— Aim of the task —
Copy task, pictures excluded: set down exactly the lines from the one containing "Design 9. H15E/V17I" to the end of the data below.

— Supplied records —
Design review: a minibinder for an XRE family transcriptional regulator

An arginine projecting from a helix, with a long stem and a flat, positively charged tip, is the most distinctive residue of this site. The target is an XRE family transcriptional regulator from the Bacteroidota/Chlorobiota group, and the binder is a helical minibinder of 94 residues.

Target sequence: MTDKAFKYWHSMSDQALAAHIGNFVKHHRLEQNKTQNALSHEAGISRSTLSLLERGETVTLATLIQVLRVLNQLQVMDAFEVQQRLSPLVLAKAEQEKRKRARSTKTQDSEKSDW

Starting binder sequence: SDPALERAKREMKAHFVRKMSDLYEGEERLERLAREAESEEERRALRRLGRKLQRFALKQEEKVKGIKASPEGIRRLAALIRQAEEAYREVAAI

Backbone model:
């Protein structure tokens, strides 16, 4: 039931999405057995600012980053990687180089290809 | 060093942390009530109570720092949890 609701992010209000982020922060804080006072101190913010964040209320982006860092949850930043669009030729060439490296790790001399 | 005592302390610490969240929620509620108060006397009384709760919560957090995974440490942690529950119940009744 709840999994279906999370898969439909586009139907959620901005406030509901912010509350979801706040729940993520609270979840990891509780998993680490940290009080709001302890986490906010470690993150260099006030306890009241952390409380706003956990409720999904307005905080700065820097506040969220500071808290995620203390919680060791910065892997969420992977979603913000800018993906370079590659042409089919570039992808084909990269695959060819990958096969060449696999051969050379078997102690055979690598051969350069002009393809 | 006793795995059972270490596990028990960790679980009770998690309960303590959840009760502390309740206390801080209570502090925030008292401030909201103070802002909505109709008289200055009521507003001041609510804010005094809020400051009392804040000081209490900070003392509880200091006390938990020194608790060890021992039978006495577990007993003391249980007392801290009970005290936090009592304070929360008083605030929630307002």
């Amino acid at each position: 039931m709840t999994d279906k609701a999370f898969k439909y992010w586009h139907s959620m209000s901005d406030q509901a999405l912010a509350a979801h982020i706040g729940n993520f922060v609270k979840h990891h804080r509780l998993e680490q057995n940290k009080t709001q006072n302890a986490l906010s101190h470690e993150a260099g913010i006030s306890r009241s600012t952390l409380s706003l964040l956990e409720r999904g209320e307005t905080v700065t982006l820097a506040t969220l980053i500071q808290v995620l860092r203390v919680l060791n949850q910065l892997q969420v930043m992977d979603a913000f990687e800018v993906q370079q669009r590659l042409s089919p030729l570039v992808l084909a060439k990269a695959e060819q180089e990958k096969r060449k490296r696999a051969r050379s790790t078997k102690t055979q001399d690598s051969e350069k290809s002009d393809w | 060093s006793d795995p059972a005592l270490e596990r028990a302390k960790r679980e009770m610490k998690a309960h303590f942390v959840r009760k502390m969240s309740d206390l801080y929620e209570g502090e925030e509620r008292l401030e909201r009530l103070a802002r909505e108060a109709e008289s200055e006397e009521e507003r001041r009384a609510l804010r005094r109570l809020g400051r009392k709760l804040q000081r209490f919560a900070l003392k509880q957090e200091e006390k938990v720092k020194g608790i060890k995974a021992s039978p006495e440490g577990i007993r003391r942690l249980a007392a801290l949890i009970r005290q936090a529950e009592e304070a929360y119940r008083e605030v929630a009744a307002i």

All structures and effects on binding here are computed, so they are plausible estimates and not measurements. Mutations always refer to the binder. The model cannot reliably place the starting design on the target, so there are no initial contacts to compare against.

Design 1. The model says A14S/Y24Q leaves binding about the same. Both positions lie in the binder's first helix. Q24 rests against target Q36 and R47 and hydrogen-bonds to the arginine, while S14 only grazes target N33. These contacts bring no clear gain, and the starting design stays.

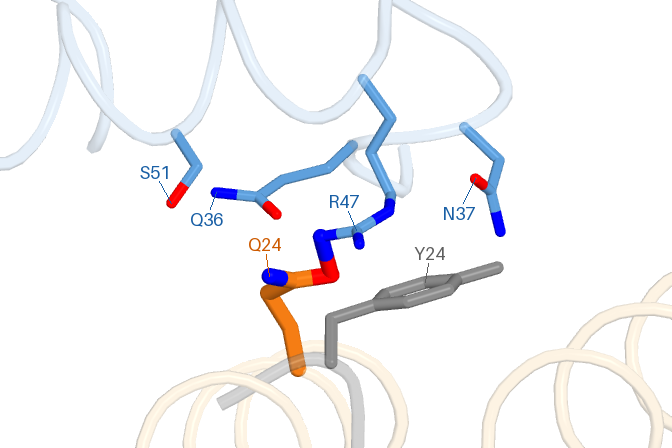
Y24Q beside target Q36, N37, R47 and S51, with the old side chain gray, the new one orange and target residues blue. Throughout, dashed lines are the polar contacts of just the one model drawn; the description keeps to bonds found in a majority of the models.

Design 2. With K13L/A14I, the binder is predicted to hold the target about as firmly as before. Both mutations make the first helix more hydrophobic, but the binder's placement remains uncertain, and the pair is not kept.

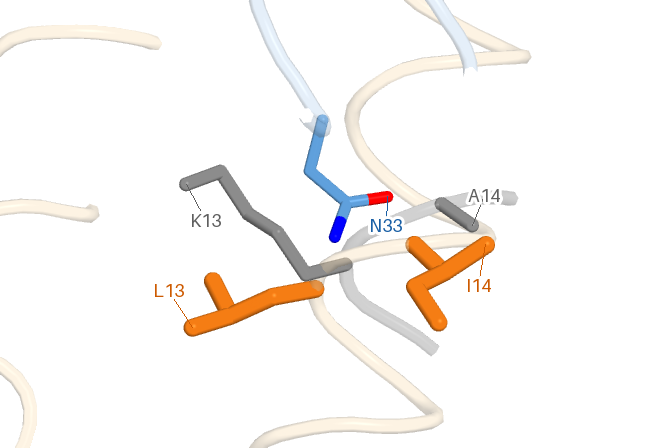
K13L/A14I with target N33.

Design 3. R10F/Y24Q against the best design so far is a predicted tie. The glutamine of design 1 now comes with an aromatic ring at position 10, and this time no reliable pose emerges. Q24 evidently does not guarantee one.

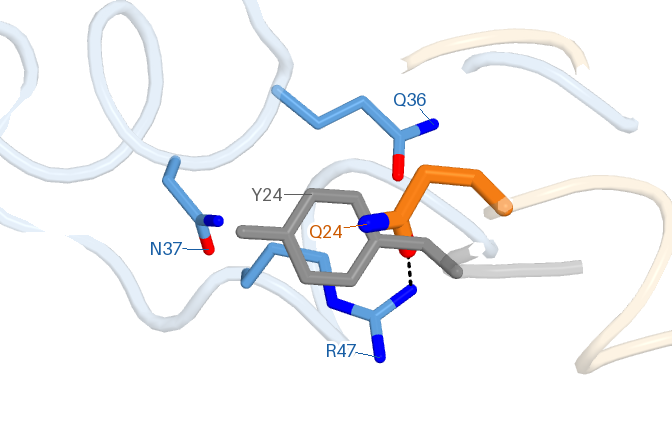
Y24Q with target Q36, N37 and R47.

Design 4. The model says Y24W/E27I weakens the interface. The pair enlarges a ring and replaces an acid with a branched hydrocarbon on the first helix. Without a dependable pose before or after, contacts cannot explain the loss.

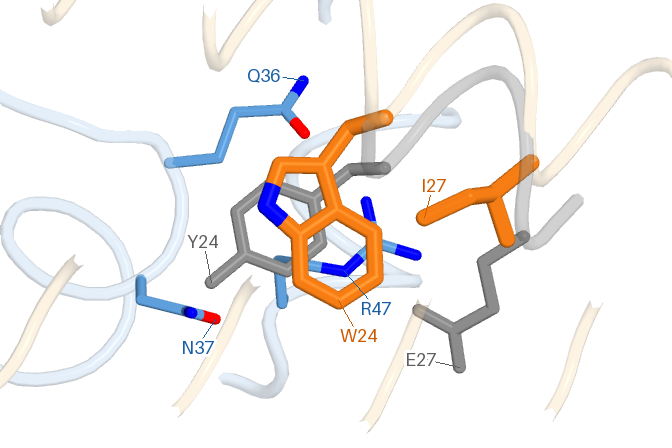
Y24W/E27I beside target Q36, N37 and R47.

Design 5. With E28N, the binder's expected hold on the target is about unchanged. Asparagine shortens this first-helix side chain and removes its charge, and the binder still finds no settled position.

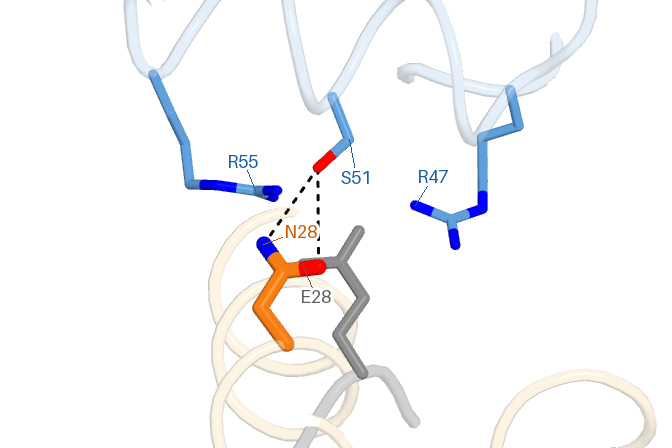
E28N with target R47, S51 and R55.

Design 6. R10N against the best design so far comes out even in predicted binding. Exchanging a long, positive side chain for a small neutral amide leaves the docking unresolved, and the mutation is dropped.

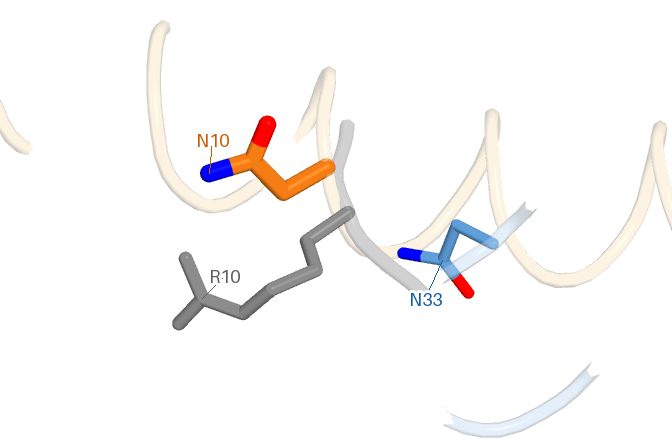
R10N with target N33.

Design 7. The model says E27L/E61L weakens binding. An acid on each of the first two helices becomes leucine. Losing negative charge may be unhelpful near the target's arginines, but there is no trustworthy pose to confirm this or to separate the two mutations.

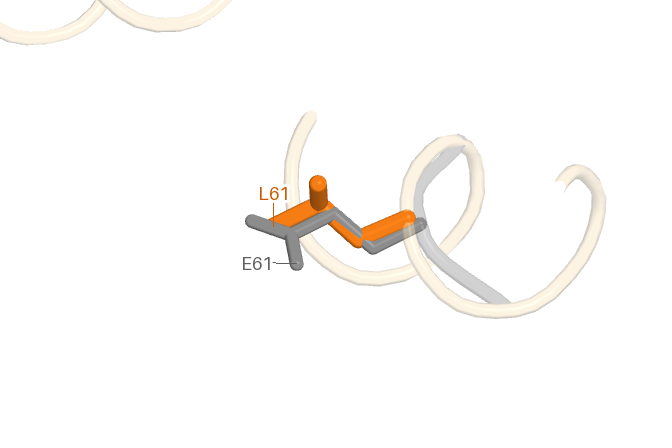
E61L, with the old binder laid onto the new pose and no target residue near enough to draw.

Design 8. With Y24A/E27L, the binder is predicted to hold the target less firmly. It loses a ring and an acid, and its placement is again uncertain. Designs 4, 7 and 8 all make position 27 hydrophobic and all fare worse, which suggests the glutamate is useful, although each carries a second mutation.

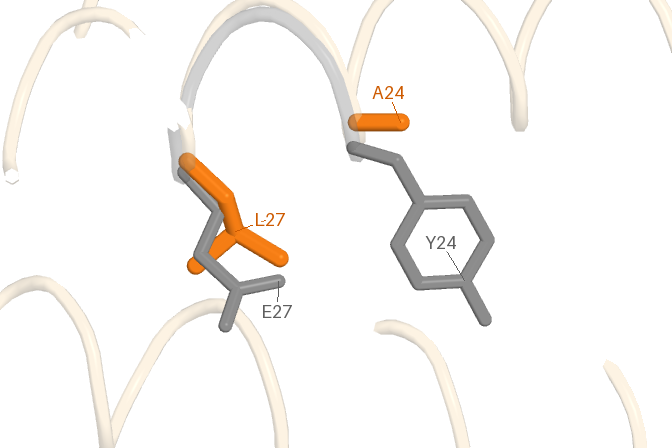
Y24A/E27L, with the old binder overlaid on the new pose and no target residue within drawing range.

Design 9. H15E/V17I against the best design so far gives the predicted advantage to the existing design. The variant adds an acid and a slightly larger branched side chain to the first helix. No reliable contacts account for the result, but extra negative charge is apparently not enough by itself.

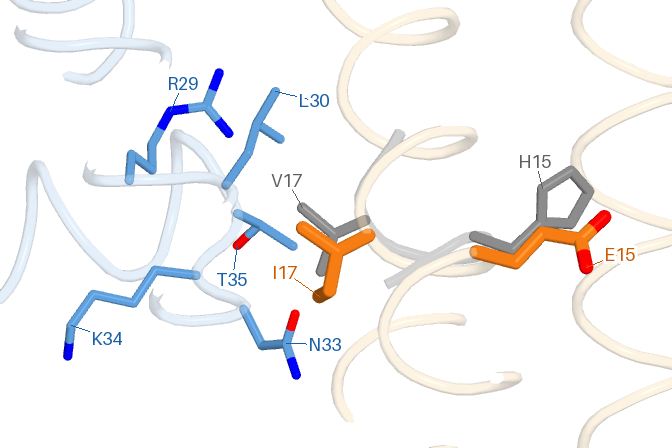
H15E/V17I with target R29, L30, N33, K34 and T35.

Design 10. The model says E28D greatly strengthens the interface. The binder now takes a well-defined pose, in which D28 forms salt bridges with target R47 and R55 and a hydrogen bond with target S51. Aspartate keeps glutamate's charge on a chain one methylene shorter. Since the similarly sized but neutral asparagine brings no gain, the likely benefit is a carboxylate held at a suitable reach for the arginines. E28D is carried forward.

— Expected answer —
Design 9. H15E/V17I against the best design so far gives the predicted advantage to the existing design. The variant adds an acid and a slightly larger branched side chain to the first helix. No reliable contacts account for the result, but extra negative charge is apparently not enough by itself.

H15E/V17I with target R29, L30, N33, K34 and T35.

Design 10. The model says E28D greatly strengthens the interface. The binder now takes a well-defined pose, in which D28 forms salt bridges with target R47 and R55 and a hydrogen bond with target S51. Aspartate keeps glutamate's charge on a chain one methylene shorter. Since the similarly sized but neutral asparagine brings no gain, the likely benefit is a carboxylate held at a suitable reach for the arginines. E28D is carried forward.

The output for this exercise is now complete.